Tradeoffs, Influence:
- The most important trade-off in the design of a warehouse scale computer is the choice of hardware components used for it. This work shows that there are many factors which influence such a decision and designers need to find a sweet spot over a large number of choices.
- Software components like file systems have been redesigned to handle failures (GFS) and this leads to the trade-off between consistency, availability and tolerance to network partition (CAP theorem). Storage systems like Bigtable and Yahoo's Pnuts have shown the importance of availability with eventual consistency.
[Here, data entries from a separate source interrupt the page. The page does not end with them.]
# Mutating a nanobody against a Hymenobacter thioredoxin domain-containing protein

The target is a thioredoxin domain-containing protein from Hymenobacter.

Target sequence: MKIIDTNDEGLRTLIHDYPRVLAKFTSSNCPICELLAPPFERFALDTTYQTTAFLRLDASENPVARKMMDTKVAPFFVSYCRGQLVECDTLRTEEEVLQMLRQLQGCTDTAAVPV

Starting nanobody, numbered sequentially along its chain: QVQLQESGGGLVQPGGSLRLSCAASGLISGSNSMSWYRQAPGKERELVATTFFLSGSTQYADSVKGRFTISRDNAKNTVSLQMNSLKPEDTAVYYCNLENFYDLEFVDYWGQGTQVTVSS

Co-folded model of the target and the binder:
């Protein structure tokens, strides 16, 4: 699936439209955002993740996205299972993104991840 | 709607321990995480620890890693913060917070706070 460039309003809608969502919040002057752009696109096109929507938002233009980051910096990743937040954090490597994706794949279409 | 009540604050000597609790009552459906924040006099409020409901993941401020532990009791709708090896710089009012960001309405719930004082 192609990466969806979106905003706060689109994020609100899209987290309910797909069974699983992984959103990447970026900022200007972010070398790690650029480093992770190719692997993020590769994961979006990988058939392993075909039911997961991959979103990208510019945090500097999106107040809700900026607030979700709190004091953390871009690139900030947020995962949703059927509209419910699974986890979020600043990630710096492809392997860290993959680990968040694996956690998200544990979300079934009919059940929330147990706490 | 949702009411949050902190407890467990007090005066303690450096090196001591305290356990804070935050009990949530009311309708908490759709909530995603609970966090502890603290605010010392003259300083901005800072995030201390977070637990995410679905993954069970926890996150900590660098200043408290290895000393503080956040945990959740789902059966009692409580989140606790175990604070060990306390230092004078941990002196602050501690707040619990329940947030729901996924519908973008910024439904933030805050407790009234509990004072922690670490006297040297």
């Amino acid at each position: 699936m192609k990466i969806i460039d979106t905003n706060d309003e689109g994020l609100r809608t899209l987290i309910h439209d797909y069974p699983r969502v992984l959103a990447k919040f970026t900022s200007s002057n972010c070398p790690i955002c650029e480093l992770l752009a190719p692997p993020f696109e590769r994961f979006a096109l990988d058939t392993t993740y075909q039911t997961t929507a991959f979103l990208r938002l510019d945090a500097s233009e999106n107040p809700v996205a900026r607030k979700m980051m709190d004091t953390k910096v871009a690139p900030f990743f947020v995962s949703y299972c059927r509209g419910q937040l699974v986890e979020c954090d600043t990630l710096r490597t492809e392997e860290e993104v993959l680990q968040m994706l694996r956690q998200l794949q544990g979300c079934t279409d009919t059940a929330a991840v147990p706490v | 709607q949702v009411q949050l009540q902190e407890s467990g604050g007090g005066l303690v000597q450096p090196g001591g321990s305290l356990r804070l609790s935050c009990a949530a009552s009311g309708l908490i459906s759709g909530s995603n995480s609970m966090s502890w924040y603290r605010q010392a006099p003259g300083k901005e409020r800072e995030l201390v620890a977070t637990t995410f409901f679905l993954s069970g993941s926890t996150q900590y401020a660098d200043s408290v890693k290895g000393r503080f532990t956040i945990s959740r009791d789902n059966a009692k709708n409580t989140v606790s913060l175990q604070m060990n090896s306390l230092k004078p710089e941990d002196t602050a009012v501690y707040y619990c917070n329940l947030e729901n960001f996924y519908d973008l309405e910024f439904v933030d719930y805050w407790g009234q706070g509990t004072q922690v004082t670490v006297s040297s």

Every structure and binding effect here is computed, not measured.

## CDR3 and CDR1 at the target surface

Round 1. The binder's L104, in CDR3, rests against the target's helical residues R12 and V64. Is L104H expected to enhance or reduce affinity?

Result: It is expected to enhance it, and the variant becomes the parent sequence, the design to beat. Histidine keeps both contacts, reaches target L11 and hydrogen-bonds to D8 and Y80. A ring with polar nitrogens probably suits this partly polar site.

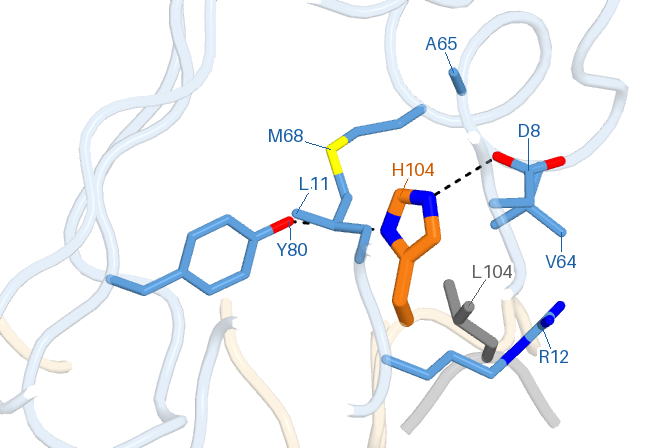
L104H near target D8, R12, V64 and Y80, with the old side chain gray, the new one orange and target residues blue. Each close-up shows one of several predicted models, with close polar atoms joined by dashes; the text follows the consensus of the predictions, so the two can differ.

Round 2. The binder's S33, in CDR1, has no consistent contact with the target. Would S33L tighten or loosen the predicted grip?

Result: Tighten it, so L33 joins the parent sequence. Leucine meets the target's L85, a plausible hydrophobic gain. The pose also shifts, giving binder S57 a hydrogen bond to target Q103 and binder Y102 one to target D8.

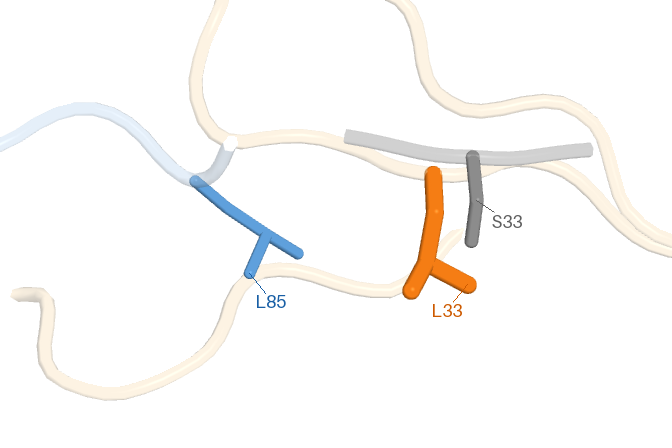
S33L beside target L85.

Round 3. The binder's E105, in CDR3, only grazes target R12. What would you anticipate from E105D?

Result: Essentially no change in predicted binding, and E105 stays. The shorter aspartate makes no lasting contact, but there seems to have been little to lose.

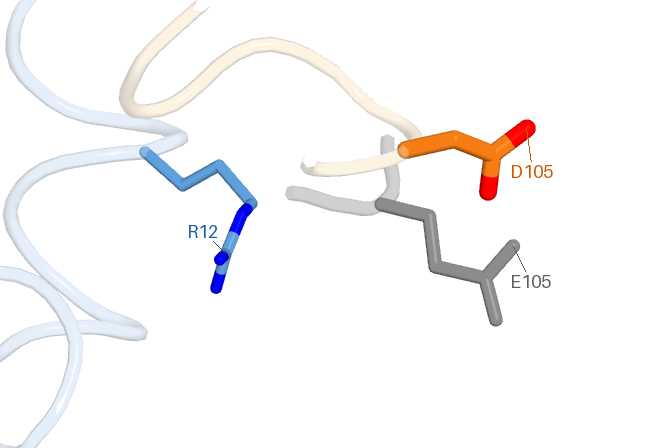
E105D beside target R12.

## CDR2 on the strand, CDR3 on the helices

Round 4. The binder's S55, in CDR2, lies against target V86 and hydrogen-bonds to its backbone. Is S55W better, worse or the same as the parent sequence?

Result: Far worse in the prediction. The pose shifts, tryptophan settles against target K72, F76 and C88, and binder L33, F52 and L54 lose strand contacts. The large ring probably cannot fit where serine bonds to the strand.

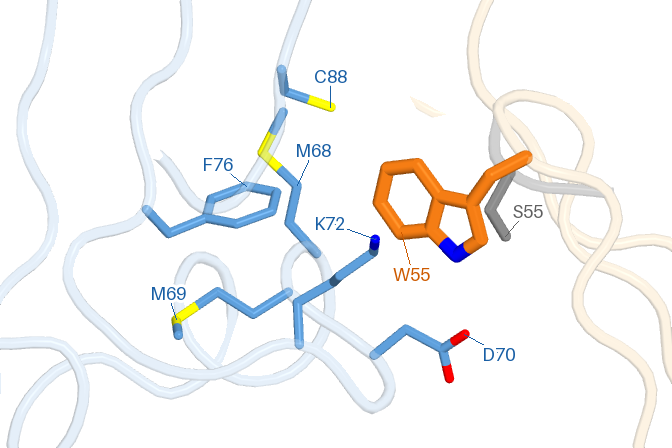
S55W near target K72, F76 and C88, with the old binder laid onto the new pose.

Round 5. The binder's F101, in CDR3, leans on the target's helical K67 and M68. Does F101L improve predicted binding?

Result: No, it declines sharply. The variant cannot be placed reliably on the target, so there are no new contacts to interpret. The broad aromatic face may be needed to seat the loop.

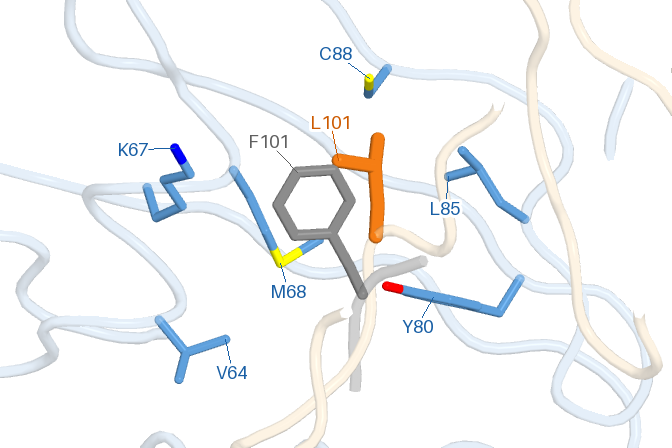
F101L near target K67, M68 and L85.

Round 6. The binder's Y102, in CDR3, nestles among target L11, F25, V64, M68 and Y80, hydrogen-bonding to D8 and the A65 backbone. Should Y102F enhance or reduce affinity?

Warehouse-Scale Computing: Entering the Teenage Decade

Motivation:
The keynote at ISCA 2011 by Luiz Andre Barroso describes the challenges that warehouse scale computing faces in the next ten years. Tracing the history of warehouse scale computing from early 2000s, the presentation presents a window into the changes that have taken place in the last decade.


Main Ideas:
- Importance of low latency: The biggest idea that I found in the talk was the stress on the importance for low latency computation and I/O. For the computation, this means that using wimpy cores is not always good enough and having brawny cores helps in easily exploiting request-level parallelism.
- In terms of I/O, the advent of flash and how it is integrated into the storage hierarchy is an important problem. While flash has very good random I/O latency when compared to disks, the tail latency is high due to slow erase cycles (sometimes worse than disk).
- Power management: Over the last decade, power management has mostly looked at how to make the datacenter more efficient. The gains from this are lower now and we need to look at how to make individual machines more efficient. Further, there are other related problems like not using potable water for cooling and being able to have servers which can work better with load peaks.
- Disaggregation: The main idea behind dis-aggregation is that resources are utilized better when they can be shared across the datacenter and are not in small silos. Disk resources can be said to be dis-aggregated as network speeds allow access to remote disks to be almost as fast as local disk accesses.  There is a lot of work happening in the area of full bisection bandwidth in datacenters and faster networks could hopefully lead to more resources being dis-aggregated.

Trade-offs/influence:
- The changing nature of the workloads (e.g., Google Instant, Twitter) has led to the need for warehouse scale computers to support low latency operations along with other constraints such as energy efficiency.
- The example showing how much slower TCP is compared to RDMA highlights that many parts of the stack need to be restructured to build a low latency warehouse scale computer. I think this idea could be a great influence in terms of the research and development over the next decade.